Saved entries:
■ ■ ■ ■ ■

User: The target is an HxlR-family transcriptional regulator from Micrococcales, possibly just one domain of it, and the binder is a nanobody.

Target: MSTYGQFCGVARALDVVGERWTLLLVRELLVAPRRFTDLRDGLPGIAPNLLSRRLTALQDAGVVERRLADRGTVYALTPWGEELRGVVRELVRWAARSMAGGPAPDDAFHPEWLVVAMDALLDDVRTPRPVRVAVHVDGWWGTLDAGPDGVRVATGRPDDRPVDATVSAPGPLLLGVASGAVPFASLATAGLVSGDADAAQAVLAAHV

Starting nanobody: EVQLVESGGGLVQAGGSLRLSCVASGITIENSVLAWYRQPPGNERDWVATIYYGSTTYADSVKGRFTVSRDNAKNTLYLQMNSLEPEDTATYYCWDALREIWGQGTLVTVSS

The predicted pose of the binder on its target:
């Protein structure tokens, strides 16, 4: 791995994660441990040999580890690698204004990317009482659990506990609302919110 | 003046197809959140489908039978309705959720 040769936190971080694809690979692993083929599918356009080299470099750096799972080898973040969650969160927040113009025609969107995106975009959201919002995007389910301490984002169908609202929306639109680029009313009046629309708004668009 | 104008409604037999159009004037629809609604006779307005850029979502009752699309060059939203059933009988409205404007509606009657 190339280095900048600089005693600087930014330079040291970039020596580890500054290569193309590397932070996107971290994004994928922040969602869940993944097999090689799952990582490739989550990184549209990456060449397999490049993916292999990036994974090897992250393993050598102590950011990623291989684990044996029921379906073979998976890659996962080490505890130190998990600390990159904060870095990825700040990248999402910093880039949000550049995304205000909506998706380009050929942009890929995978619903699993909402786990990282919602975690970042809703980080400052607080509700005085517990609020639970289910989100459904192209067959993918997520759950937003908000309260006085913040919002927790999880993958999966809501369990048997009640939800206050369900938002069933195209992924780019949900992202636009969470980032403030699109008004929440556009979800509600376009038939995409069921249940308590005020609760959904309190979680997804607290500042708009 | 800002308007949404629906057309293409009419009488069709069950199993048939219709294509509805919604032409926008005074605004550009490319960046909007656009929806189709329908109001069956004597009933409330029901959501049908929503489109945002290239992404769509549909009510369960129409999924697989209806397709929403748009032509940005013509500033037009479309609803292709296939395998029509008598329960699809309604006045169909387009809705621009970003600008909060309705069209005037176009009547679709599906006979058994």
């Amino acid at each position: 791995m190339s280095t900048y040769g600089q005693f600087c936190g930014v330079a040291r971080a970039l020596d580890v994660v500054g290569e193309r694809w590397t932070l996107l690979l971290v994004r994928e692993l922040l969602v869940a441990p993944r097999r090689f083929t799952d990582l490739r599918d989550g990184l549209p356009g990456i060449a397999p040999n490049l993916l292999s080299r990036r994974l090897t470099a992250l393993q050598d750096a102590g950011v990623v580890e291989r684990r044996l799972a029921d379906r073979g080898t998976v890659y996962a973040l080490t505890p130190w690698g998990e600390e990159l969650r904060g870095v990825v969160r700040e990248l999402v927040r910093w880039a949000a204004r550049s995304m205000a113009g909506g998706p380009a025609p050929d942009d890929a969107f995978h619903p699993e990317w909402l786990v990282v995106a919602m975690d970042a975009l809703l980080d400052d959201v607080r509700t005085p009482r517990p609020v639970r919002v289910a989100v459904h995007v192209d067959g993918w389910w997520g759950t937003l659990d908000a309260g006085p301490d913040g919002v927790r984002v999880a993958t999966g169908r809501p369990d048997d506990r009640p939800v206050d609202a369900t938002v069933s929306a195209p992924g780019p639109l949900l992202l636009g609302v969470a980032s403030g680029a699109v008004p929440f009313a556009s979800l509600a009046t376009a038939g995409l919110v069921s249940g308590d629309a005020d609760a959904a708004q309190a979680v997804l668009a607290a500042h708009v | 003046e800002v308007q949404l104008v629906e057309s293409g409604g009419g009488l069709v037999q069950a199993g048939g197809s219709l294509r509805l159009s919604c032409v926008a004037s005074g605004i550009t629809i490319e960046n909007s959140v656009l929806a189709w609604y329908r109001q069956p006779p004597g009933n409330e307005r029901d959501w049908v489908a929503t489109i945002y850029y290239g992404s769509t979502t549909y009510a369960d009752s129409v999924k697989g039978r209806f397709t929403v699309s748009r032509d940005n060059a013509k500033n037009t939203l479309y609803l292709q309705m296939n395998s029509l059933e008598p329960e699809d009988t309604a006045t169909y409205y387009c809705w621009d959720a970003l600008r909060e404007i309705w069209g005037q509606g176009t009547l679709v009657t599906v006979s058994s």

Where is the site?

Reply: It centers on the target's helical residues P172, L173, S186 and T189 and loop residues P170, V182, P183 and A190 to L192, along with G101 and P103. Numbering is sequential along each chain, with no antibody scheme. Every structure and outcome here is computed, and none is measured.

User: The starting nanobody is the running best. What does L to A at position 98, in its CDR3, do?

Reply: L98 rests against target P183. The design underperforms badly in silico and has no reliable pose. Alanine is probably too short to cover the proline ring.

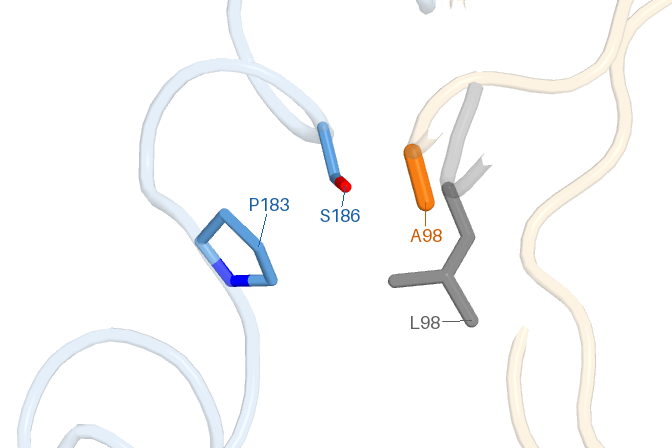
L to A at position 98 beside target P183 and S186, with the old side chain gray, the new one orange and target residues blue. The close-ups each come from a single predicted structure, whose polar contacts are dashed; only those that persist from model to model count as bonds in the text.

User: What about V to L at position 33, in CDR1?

■ ■ ■ ■ ■

◆ Activity: Each line above is to be copied exactly, and the pictures are to be dropped.

◆ Your response:
User: The target is an HxlR-family transcriptional regulator from Micrococcales, possibly just one domain of it, and the binder is a nanobody.

Target: MSTYGQFCGVARALDVVGERWTLLLVRELLVAPRRFTDLRDGLPGIAPNLLSRRLTALQDAGVVERRLADRGTVYALTPWGEELRGVVRELVRWAARSMAGGPAPDDAFHPEWLVVAMDALLDDVRTPRPVRVAVHVDGWWGTLDAGPDGVRVATGRPDDRPVDATVSAPGPLLLGVASGAVPFASLATAGLVSGDADAAQAVLAAHV

Starting nanobody: EVQLVESGGGLVQAGGSLRLSCVASGITIENSVLAWYRQPPGNERDWVATIYYGSTTYADSVKGRFTVSRDNAKNTLYLQMNSLEPEDTATYYCWDALREIWGQGTLVTVSS

The predicted pose of the binder on its target:
């Protein structure tokens, strides 16, 4: 791995994660441990040999580890690698204004990317009482659990506990609302919110 | 003046197809959140489908039978309705959720 040769936190971080694809690979692993083929599918356009080299470099750096799972080898973040969650969160927040113009025609969107995106975009959201919002995007389910301490984002169908609202929306639109680029009313009046629309708004668009 | 104008409604037999159009004037629809609604006779307005850029979502009752699309060059939203059933009988409205404007509606009657 190339280095900048600089005693600087930014330079040291970039020596580890500054290569193309590397932070996107971290994004994928922040969602869940993944097999090689799952990582490739989550990184549209990456060449397999490049993916292999990036994974090897992250393993050598102590950011990623291989684990044996029921379906073979998976890659996962080490505890130190998990600390990159904060870095990825700040990248999402910093880039949000550049995304205000909506998706380009050929942009890929995978619903699993909402786990990282919602975690970042809703980080400052607080509700005085517990609020639970289910989100459904192209067959993918997520759950937003908000309260006085913040919002927790999880993958999966809501369990048997009640939800206050369900938002069933195209992924780019949900992202636009969470980032403030699109008004929440556009979800509600376009038939995409069921249940308590005020609760959904309190979680997804607290500042708009 | 800002308007949404629906057309293409009419009488069709069950199993048939219709294509509805919604032409926008005074605004550009490319960046909007656009929806189709329908109001069956004597009933409330029901959501049908929503489109945002290239992404769509549909009510369960129409999924697989209806397709929403748009032509940005013509500033037009479309609803292709296939395998029509008598329960699809309604006045169909387009809705621009970003600008909060309705069209005037176009009547679709599906006979058994």
């Amino acid at each position: 791995m190339s280095t900048y040769g600089q005693f600087c936190g930014v330079a040291r971080a970039l020596d580890v994660v500054g290569e193309r694809w590397t932070l996107l690979l971290v994004r994928e692993l922040l969602v869940a441990p993944r097999r090689f083929t799952d990582l490739r599918d989550g990184l549209p356009g990456i060449a397999p040999n490049l993916l292999s080299r990036r994974l090897t470099a992250l393993q050598d750096a102590g950011v990623v580890e291989r684990r044996l799972a029921d379906r073979g080898t998976v890659y996962a973040l080490t505890p130190w690698g998990e600390e990159l969650r904060g870095v990825v969160r700040e990248l999402v927040r910093w880039a949000a204004r550049s995304m205000a113009g909506g998706p380009a025609p050929d942009d890929a969107f995978h619903p699993e990317w909402l786990v990282v995106a919602m975690d970042a975009l809703l980080d400052d959201v607080r509700t005085p009482r517990p609020v639970r919002v289910a989100v459904h995007v192209d067959g993918w389910w997520g759950t937003l659990d908000a309260g006085p301490d913040g919002v927790r984002v999880a993958t999966g169908r809501p369990d048997d506990r009640p939800v206050d609202a369900t938002v069933s929306a195209p992924g780019p639109l949900l992202l636009g609302v969470a980032s403030g680029a699109v008004p929440f009313a556009s979800l509600a009046t376009a038939g995409l919110v069921s249940g308590d629309a005020d609760a959904a708004q309190a979680v997804l668009a607290a500042h708009v | 003046e800002v308007q949404l104008v629906e057309s293409g409604g009419g009488l069709v037999q069950a199993g048939g197809s219709l294509r509805l159009s919604c032409v926008a004037s005074g605004i550009t629809i490319e960046n909007s959140v656009l929806a189709w609604y329908r109001q069956p006779p004597g009933n409330e307005r029901d959501w049908v489908a929503t489109i945002y850029y290239g992404s769509t979502t549909y009510a369960d009752s129409v999924k697989g039978r209806f397709t929403v699309s748009r032509d940005n060059a013509k500033n037009t939203l479309y609803l292709q309705m296939n395998s029509l059933e008598p329960e699809d009988t309604a006045t169909y409205y387009c809705w621009d959720a970003l600008r909060e404007i309705w069209g005037q509606g176009t009547l679709v009657t599906v006979s058994s």

Where is the site?

Reply: It centers on the target's helical residues P172, L173, S186 and T189 and loop residues P170, V182, P183 and A190 to L192, along with G101 and P103. Numbering is sequential along each chain, with no antibody scheme. Every structure and outcome here is computed, and none is measured.

User: The starting nanobody is the running best. What does L to A at position 98, in its CDR3, do?

Reply: L98 rests against target P183. The design underperforms badly in silico and has no reliable pose. Alanine is probably too short to cover the proline ring.

L to A at position 98 beside target P183 and S186, with the old side chain gray, the new one orange and target residues blue. The close-ups each come from a single predicted structure, whose polar contacts are dashed; only those that persist from model to model count as bonds in the text.

User: What about V to L at position 33, in CDR1?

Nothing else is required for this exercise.